------ Dataset excerpts ------

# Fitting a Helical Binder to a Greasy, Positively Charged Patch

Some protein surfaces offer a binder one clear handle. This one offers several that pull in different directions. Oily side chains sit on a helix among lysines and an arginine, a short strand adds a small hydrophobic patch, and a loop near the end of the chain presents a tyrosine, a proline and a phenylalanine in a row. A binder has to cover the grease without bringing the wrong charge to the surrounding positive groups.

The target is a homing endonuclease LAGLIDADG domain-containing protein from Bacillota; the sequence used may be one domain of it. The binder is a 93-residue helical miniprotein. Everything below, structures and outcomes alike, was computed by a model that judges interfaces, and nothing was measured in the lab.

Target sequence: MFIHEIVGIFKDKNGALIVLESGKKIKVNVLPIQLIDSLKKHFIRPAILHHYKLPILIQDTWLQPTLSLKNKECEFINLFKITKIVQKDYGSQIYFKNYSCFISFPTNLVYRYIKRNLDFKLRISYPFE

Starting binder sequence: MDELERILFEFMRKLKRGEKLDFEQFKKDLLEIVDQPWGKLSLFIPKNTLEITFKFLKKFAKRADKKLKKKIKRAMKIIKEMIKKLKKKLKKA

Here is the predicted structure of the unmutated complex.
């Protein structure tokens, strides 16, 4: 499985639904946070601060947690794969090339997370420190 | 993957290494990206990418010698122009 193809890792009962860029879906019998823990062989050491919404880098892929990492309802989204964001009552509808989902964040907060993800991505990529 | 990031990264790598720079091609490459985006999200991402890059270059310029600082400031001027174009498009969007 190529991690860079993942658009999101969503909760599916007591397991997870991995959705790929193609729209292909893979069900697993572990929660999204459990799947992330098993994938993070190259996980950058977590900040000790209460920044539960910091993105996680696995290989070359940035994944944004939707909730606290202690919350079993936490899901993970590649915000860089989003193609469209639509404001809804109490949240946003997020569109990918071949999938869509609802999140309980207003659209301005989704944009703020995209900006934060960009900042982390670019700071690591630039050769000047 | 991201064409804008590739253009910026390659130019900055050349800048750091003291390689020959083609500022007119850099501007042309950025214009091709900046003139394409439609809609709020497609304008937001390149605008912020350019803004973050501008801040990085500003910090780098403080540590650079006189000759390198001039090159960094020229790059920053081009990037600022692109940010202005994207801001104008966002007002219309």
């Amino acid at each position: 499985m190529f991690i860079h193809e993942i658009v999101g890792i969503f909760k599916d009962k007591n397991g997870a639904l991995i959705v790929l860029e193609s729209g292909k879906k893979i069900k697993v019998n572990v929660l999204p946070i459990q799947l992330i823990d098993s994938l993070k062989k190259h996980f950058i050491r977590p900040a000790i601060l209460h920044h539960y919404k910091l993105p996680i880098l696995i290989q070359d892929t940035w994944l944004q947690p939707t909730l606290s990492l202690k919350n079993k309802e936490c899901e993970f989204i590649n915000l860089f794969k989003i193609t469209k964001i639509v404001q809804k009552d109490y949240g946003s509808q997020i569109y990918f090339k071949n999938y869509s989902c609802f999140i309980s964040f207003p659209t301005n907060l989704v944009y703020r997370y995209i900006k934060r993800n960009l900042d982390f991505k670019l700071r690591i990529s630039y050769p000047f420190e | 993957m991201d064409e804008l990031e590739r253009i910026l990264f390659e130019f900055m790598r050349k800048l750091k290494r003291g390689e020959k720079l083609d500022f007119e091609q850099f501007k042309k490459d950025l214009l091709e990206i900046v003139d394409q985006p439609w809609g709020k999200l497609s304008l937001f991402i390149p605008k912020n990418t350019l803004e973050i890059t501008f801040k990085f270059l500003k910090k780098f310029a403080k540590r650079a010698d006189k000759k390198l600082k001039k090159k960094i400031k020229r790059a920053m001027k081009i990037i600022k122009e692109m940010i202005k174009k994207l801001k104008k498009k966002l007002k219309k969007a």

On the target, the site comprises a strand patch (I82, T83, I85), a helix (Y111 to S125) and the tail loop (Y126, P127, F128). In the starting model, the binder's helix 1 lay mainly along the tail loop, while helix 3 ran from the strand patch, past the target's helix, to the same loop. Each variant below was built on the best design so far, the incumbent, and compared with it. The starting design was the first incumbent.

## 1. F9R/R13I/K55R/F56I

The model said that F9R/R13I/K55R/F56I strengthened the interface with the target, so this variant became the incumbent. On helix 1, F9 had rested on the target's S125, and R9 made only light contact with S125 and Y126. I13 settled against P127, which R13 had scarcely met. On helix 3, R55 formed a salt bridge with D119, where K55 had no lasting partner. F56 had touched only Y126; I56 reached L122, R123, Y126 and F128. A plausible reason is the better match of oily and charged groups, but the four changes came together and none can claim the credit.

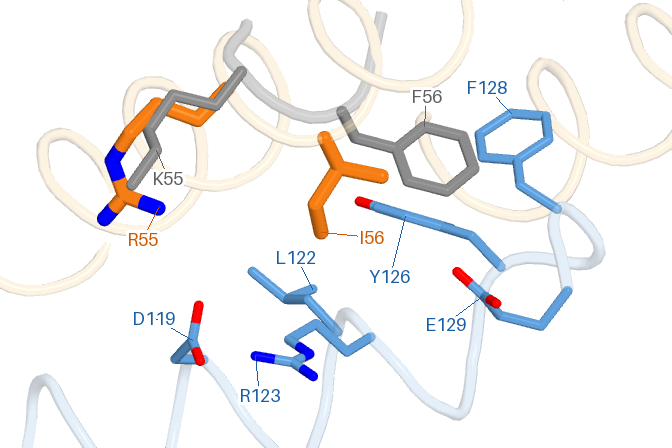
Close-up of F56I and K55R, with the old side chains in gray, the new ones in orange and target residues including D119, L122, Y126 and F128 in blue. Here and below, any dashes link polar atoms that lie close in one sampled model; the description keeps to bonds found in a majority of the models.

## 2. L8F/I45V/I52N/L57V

------
------ Dataset excerpts ------

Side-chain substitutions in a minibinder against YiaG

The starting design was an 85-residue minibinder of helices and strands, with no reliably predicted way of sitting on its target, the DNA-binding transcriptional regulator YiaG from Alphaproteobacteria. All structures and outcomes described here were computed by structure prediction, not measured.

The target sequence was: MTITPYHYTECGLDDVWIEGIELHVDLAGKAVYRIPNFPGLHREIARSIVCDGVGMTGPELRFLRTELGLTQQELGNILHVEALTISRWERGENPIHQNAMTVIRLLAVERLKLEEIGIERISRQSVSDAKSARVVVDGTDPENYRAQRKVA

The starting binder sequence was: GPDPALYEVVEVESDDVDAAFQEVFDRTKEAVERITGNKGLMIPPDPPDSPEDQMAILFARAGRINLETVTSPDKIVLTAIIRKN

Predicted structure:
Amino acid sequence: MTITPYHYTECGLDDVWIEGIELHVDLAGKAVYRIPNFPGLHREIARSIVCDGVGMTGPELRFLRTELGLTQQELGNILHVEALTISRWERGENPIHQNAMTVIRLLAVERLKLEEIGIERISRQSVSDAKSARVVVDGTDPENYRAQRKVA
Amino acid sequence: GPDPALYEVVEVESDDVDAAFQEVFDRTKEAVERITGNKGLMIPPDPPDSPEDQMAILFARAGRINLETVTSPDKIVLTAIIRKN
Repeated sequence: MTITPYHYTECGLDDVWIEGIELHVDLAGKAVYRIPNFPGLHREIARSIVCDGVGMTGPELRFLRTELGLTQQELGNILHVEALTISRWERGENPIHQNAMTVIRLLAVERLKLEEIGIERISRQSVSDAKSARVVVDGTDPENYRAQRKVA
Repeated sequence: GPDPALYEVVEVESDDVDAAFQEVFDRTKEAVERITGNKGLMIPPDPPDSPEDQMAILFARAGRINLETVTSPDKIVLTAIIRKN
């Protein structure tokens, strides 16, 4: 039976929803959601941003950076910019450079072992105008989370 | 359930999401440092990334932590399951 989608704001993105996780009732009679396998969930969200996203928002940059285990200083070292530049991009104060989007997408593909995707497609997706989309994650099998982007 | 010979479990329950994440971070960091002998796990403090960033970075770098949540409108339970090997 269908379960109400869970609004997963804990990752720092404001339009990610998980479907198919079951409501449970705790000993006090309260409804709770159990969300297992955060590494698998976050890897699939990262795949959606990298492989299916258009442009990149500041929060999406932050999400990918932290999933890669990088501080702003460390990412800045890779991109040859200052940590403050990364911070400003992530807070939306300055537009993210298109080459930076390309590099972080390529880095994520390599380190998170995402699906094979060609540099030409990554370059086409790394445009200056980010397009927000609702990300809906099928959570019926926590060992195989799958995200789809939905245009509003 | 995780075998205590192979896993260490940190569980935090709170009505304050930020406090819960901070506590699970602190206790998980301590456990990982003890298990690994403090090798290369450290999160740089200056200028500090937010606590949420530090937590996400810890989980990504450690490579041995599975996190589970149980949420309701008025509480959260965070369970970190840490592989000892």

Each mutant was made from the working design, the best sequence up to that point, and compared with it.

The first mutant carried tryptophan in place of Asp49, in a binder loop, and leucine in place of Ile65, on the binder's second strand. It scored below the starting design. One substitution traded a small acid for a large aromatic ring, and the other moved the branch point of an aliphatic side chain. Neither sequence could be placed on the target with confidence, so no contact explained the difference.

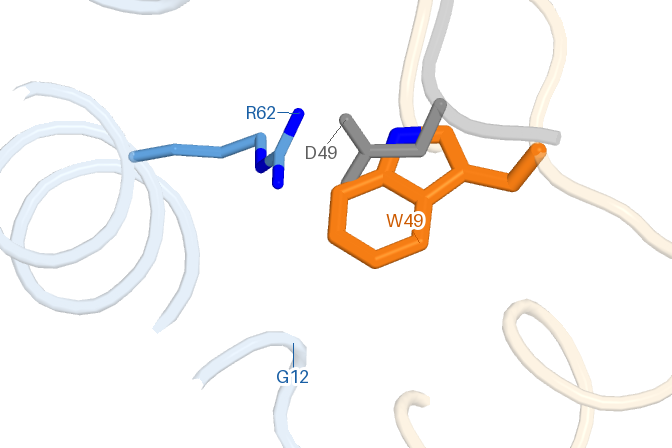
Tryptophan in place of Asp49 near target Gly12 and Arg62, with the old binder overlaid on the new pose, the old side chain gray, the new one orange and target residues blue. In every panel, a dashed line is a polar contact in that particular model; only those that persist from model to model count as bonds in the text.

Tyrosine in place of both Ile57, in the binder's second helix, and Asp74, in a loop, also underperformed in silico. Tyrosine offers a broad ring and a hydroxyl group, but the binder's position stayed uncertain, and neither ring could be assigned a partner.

------

#### [Instructions for the task]
Write out exactly the lines above between the line with "# Fitting a" and the line with "Some protein surfaces", inclusive, and nothing beyond them.

#### [Problem solution]
# Fitting a Helical Binder to a Greasy, Positively Charged Patch

Some protein surfaces offer a binder one clear handle. This one offers several that pull in different directions. Oily side chains sit on a helix among lysines and an arginine, a short strand adds a small hydrophobic patch, and a loop near the end of the chain presents a tyrosine, a proline and a phenylalanine in a row. A binder has to cover the grease without bringing the wrong charge to the surrounding positive groups.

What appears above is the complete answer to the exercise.